### [Stored data]
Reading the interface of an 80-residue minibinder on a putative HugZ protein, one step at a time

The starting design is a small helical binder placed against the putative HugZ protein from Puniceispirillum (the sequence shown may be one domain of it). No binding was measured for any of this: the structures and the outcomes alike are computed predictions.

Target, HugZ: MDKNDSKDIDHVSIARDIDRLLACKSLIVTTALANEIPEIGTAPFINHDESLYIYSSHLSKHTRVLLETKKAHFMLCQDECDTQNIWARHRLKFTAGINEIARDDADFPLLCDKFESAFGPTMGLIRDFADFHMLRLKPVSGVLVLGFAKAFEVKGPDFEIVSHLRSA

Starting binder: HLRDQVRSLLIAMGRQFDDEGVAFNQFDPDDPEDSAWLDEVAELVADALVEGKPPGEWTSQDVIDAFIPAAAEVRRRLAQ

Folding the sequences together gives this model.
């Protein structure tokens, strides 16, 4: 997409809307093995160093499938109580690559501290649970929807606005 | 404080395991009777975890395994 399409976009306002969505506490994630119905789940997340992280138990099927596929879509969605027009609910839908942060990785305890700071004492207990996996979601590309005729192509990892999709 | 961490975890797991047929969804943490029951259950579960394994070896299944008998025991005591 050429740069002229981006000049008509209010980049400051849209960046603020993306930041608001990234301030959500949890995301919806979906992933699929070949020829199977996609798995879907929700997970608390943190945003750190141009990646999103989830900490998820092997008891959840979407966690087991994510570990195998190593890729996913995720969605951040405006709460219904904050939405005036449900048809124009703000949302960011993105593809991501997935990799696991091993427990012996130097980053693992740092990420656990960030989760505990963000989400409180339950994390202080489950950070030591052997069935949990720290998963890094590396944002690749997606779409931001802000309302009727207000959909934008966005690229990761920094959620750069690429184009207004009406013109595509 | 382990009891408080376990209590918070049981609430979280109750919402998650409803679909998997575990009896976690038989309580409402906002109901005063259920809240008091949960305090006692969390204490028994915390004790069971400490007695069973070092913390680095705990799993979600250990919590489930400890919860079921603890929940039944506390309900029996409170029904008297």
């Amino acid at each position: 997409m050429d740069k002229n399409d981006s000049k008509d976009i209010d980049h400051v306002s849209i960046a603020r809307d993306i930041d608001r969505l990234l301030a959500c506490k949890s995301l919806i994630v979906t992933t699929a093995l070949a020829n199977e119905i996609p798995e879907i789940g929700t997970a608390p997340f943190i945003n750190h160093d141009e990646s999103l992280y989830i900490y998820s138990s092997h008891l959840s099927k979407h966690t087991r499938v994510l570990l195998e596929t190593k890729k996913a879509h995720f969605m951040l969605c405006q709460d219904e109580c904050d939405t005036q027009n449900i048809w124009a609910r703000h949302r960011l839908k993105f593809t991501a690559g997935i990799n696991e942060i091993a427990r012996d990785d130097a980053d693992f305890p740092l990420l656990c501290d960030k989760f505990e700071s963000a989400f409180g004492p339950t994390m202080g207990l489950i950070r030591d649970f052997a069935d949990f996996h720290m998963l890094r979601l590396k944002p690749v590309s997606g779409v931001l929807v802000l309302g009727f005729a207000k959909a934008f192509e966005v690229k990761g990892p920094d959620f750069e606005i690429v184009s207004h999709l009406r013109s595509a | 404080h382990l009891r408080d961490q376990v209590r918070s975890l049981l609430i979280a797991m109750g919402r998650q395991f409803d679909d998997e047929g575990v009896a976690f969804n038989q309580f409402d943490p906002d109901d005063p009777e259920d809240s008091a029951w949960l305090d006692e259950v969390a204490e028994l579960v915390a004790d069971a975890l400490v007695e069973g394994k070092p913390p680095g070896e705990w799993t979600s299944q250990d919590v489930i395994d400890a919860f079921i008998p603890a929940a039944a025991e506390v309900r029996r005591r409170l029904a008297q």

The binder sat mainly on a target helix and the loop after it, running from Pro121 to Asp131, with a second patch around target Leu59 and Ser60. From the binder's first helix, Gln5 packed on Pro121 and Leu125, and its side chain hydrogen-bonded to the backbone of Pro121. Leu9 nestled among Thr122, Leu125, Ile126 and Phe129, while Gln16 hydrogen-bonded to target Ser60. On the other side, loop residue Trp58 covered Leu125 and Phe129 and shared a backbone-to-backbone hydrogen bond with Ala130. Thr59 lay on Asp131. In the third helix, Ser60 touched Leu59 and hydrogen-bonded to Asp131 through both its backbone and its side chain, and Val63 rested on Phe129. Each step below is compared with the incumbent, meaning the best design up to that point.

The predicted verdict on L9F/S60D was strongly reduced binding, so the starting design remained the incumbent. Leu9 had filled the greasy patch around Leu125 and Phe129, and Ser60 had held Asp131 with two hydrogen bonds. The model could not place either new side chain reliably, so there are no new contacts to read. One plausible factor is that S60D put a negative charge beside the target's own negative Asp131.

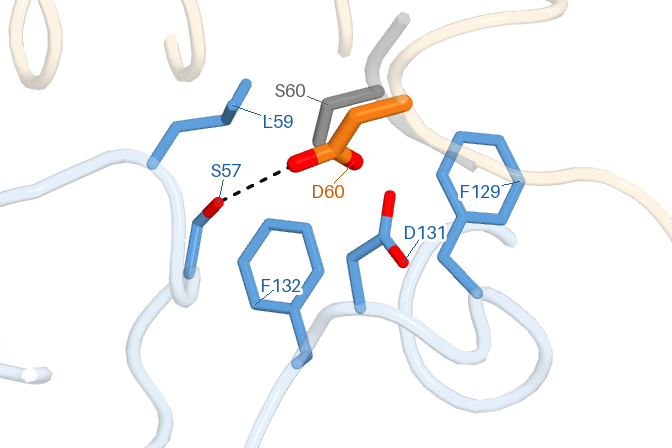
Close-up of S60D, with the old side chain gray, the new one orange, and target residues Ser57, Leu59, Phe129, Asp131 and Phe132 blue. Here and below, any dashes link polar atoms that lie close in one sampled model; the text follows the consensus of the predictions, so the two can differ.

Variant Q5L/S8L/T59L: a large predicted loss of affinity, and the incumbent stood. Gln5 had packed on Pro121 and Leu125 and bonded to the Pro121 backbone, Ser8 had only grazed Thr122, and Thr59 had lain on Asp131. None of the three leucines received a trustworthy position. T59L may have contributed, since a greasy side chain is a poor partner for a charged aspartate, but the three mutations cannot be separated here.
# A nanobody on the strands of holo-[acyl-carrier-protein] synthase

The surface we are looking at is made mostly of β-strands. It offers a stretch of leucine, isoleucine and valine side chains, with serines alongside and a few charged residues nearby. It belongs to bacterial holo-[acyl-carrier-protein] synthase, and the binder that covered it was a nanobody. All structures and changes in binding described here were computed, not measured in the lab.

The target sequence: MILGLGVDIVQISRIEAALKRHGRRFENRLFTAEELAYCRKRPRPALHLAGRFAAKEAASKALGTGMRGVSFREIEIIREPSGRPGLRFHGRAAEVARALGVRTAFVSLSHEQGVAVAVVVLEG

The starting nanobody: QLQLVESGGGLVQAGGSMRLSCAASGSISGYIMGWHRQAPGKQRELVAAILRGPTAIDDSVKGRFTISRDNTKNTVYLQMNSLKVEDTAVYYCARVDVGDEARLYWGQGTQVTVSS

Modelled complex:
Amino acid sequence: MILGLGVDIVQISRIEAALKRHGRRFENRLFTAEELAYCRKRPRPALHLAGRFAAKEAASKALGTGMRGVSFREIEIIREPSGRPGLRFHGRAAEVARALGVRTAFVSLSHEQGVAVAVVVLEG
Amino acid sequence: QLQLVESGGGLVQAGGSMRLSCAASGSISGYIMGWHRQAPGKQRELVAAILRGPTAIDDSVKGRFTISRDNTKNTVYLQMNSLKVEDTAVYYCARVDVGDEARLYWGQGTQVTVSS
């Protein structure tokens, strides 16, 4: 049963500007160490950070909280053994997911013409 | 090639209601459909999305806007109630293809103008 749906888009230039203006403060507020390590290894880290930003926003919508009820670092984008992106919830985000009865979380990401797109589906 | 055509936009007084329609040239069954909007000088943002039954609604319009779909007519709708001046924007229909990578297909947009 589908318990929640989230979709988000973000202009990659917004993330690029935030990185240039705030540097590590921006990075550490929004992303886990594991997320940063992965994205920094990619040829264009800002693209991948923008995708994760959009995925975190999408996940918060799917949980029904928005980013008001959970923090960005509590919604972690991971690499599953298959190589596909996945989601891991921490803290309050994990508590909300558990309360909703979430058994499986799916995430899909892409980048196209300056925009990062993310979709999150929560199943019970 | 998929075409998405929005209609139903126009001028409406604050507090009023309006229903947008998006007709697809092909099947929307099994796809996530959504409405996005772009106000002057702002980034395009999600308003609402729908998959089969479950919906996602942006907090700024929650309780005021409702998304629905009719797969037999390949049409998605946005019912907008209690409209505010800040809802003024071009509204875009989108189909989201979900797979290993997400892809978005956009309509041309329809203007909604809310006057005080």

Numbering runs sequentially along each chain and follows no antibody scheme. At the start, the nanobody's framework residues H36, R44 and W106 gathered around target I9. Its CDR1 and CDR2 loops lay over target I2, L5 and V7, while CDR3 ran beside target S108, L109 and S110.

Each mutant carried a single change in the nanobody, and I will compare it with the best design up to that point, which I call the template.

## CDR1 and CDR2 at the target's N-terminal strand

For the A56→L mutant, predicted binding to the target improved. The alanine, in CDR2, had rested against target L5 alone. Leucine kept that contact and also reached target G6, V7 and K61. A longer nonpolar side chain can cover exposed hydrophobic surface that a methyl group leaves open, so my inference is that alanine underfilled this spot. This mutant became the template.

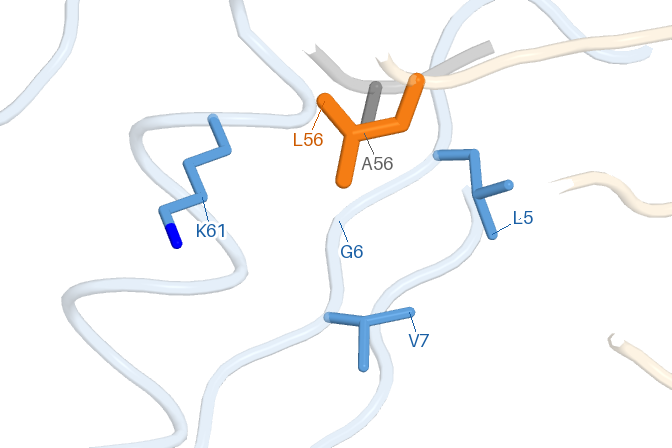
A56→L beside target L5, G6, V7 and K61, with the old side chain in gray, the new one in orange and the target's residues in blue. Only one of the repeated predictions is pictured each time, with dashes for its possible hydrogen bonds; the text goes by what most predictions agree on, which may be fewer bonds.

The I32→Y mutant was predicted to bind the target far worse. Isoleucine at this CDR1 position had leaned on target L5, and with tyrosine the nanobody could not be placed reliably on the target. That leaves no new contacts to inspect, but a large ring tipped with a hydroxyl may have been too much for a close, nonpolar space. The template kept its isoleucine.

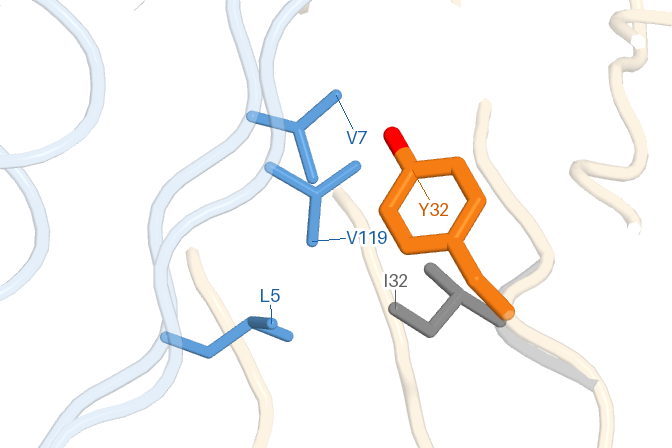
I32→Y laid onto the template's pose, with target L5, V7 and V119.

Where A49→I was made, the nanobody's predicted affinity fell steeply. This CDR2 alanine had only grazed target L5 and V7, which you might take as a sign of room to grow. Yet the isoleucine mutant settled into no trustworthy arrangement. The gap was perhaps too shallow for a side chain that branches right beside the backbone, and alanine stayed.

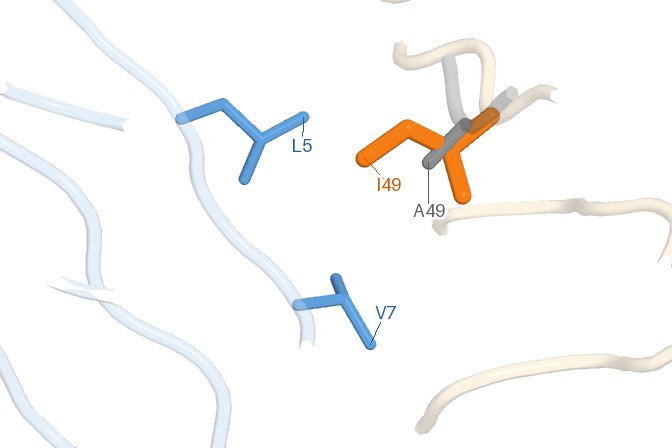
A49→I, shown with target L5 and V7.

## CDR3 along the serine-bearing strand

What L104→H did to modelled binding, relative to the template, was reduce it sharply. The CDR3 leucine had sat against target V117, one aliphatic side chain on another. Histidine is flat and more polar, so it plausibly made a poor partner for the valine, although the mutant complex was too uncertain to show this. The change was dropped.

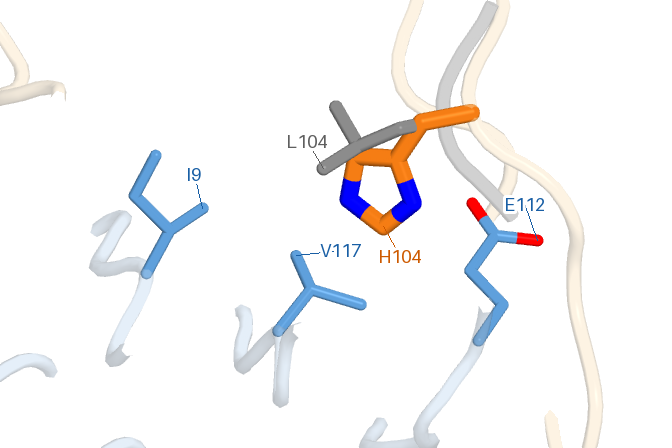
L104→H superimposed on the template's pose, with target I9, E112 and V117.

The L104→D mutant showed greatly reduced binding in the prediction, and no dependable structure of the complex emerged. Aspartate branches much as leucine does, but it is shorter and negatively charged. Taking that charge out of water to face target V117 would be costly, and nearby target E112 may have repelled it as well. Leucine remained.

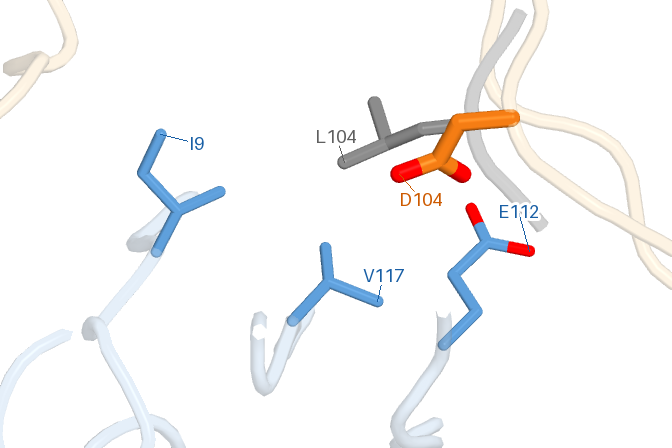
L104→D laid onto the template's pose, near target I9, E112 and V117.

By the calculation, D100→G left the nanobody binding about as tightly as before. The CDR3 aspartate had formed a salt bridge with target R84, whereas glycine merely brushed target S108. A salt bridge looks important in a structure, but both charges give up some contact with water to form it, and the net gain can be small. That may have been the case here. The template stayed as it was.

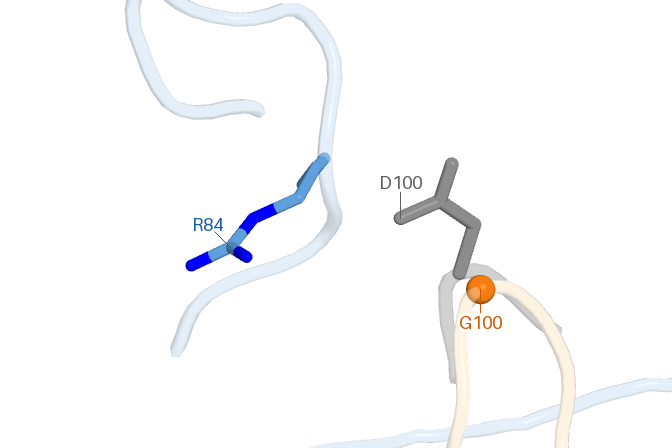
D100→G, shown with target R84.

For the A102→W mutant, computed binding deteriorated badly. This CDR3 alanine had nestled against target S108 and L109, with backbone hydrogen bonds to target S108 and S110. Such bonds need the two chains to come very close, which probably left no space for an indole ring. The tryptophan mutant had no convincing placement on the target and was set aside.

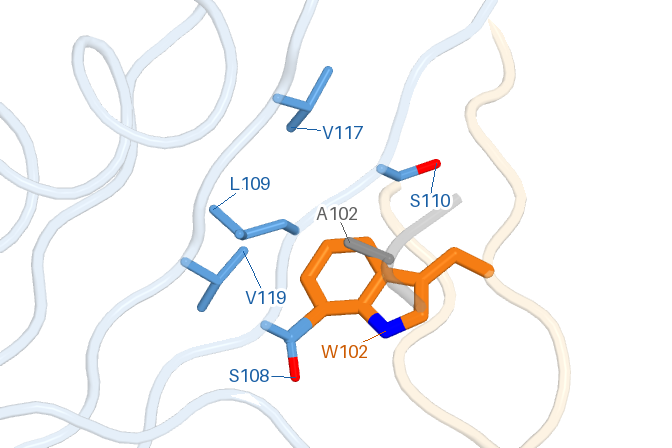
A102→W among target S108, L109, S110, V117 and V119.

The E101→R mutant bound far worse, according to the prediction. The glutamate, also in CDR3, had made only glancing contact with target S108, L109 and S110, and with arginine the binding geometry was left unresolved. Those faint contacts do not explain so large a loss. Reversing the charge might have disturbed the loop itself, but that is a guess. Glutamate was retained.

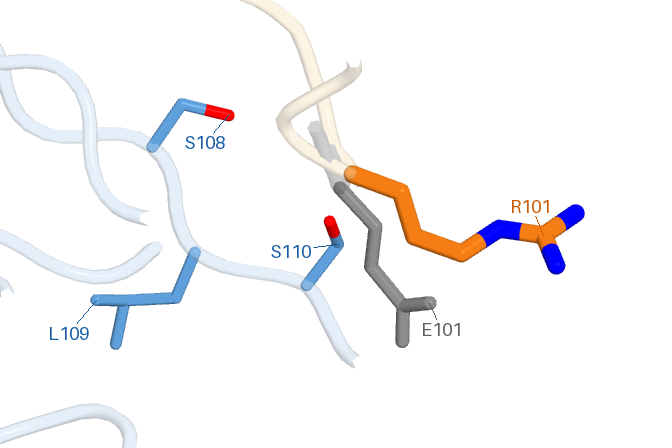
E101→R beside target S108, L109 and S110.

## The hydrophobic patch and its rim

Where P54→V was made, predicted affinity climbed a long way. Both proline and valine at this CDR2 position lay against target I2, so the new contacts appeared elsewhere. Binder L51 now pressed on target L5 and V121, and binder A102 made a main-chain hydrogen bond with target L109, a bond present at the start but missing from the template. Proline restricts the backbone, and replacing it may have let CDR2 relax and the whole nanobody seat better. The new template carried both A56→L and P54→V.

### [TASK DESCRIPTION]
Within the data, tally each line containing the string "laid". Answer with the number by itself.

### [OUTPUT OF THE EXERCISE]
2